Understanding these conversions enhances our grasp of how our bodies sustain exercise, using both energy and producing heat.

Heat of Vaporization

The heat of vaporization is the energy required to turn a liquid into a gas. For water, this value is quite high and is essential in regulating body temperature through sweating.
Essentially, when you exercise, your body heats up. To cool down, sweat evaporates from the skin surface, carrying heat away.

• At body temperature, the heat of vaporization of water is approximately \(2.42 \times 10^6 \mathrm{J/kg}\).
• This high energy requirement means a significant amount of heat is removed as sweat evaporates, aiding in cooling.
• To remove the heat generated by burning 1 pound of fat (11,715,200 J), about 4.84 kg or liters of water must evaporate.

Recognizing the heat of vaporization explains why hydration is crucial during exercise, as adequate sweating allows efficient heat dissipation.

Caloric Burn

Caloric burn measures energy expended during physical activities. It accounts for effective energy use, primarily from fat and carbohydrate metabolism.
Running, for instance, is an intensive form of exercise promoting significant caloric burn. In our example, with a power output of 1290 watts, running for about 0.63 hours burns up the energy equivalent of 1 pound of fat.

• This translates to about 38 minutes of sustained running for an average person.
• Understanding caloric burn helps individuals plan exercise routines to achieve weight goals.
• When calculating, remember not all burned calories are visible as energy; some convert to heat!

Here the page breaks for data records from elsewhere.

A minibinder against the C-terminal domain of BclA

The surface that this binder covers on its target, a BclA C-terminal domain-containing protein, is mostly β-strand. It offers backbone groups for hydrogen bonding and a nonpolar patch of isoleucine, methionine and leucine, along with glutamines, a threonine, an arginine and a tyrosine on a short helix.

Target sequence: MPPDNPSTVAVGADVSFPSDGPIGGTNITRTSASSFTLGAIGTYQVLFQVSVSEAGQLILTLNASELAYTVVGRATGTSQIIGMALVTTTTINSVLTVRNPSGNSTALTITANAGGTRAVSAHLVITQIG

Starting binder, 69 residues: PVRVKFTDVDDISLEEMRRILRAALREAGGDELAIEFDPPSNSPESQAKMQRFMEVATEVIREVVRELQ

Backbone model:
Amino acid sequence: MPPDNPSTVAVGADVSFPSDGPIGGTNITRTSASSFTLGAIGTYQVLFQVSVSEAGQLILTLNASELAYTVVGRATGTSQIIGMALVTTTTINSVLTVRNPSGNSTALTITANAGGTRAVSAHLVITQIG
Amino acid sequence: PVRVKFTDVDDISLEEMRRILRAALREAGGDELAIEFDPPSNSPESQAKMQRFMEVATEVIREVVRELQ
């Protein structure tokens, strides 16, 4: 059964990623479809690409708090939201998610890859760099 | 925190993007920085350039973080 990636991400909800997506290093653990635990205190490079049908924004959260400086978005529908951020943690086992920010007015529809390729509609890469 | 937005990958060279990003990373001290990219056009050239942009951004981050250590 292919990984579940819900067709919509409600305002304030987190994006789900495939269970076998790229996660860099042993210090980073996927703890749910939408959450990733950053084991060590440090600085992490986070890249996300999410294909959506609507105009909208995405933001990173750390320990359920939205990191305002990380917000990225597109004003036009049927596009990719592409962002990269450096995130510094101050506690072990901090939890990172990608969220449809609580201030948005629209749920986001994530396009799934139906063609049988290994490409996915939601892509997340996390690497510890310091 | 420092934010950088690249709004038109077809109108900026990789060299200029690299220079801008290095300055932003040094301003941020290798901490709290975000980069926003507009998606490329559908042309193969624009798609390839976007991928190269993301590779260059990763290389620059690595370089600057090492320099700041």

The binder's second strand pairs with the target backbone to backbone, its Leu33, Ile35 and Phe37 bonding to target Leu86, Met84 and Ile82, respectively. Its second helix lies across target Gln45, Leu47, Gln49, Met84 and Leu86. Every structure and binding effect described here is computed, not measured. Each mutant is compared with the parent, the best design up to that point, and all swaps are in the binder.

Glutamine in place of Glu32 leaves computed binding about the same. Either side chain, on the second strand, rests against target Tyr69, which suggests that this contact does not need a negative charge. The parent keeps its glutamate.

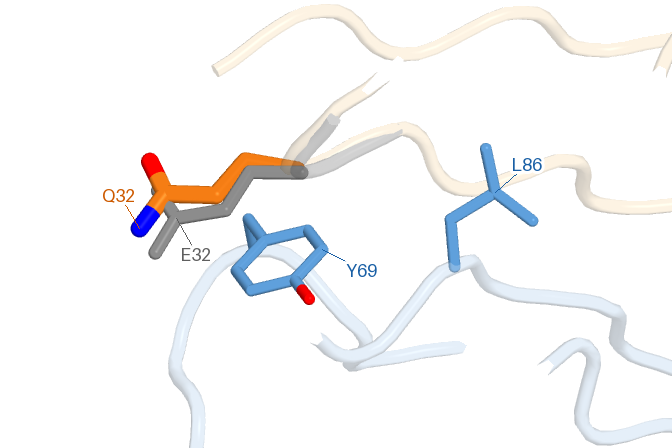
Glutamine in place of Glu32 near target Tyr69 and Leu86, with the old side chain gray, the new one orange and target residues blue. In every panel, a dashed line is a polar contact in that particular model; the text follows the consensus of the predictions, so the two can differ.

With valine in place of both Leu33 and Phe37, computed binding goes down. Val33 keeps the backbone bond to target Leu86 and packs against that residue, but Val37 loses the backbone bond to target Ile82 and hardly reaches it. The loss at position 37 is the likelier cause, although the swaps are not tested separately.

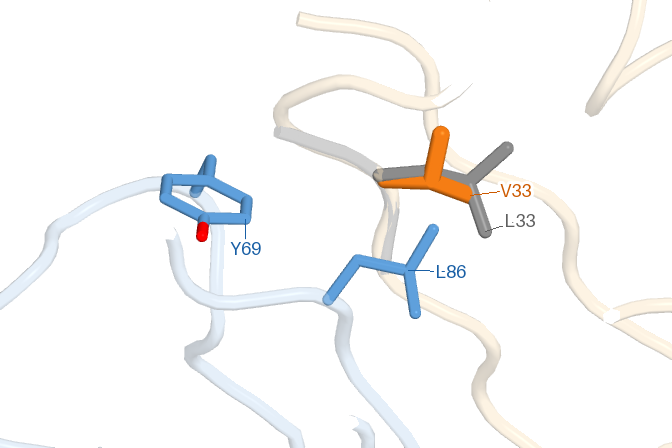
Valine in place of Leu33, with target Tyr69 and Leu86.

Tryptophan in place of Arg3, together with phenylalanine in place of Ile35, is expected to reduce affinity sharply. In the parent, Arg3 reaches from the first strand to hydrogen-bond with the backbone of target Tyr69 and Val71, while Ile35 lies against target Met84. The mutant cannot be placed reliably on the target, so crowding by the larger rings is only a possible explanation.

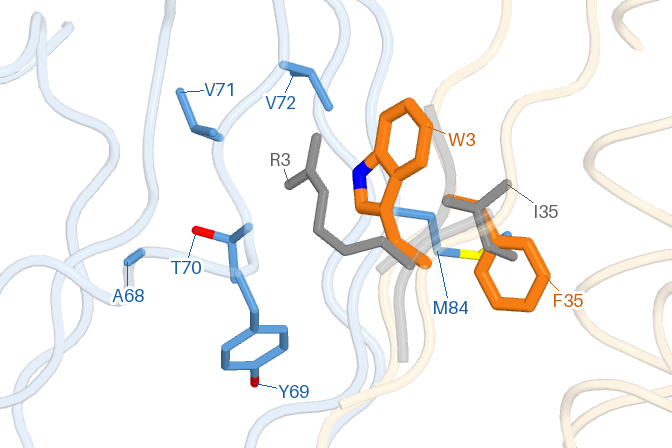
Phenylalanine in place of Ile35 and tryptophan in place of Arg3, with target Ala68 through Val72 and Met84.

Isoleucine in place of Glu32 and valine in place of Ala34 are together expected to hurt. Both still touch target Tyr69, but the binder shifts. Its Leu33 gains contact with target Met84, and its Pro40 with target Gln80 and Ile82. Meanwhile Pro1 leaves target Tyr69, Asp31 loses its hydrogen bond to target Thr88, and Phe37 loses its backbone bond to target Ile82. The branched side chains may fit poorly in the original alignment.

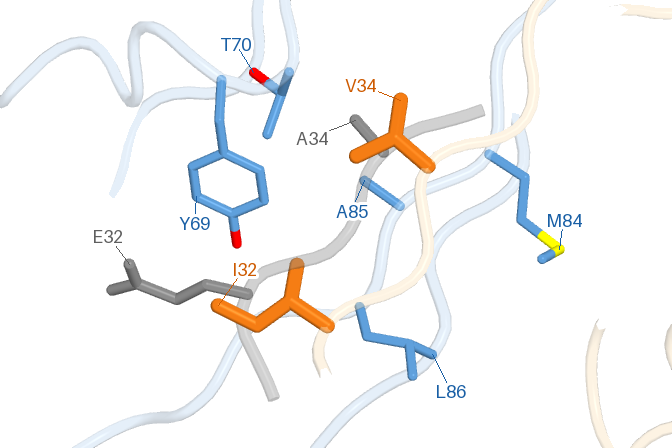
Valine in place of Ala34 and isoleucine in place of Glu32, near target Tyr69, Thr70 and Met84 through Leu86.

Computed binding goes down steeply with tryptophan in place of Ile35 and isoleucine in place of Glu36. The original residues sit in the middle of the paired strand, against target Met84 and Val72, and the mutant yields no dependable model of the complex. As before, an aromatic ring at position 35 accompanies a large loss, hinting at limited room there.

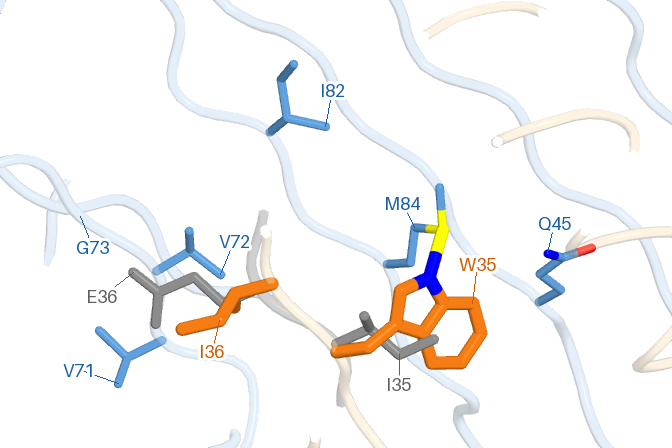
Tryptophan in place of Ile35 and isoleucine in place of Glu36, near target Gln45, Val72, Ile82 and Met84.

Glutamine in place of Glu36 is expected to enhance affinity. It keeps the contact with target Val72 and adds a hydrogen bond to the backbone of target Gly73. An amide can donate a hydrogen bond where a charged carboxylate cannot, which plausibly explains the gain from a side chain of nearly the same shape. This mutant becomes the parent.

Accurately estimating caloric burn can leverage exercise's benefits for weight management and cardiovascular health.

Exercise Physiology

Exercise physiology explores how exercise impacts bodily functions, focusing on energy use, metabolism, and fatigue. It delves into how the body optimizes its energy sources during activities like running.
In this context, energy is primarily sourced from metabolizing stored fats and carbohydrates. This is crucial in designing successful and sustainable workout routines.

• Understanding metabolic power, where 1290 watts signify substantial energy output, helps in assessing performance capabilities.
• Concepts such as metabolic rate and energy balance are explored, influencing caloric burn and weight management.
• Moreover, the physiological response to exercise—like sweating to manage heat—is part of this field.

Through exercise physiology, individuals can tailor fitness plans that enhance endurance and muscle efficiency, based on their food energy conversions and caloric needs.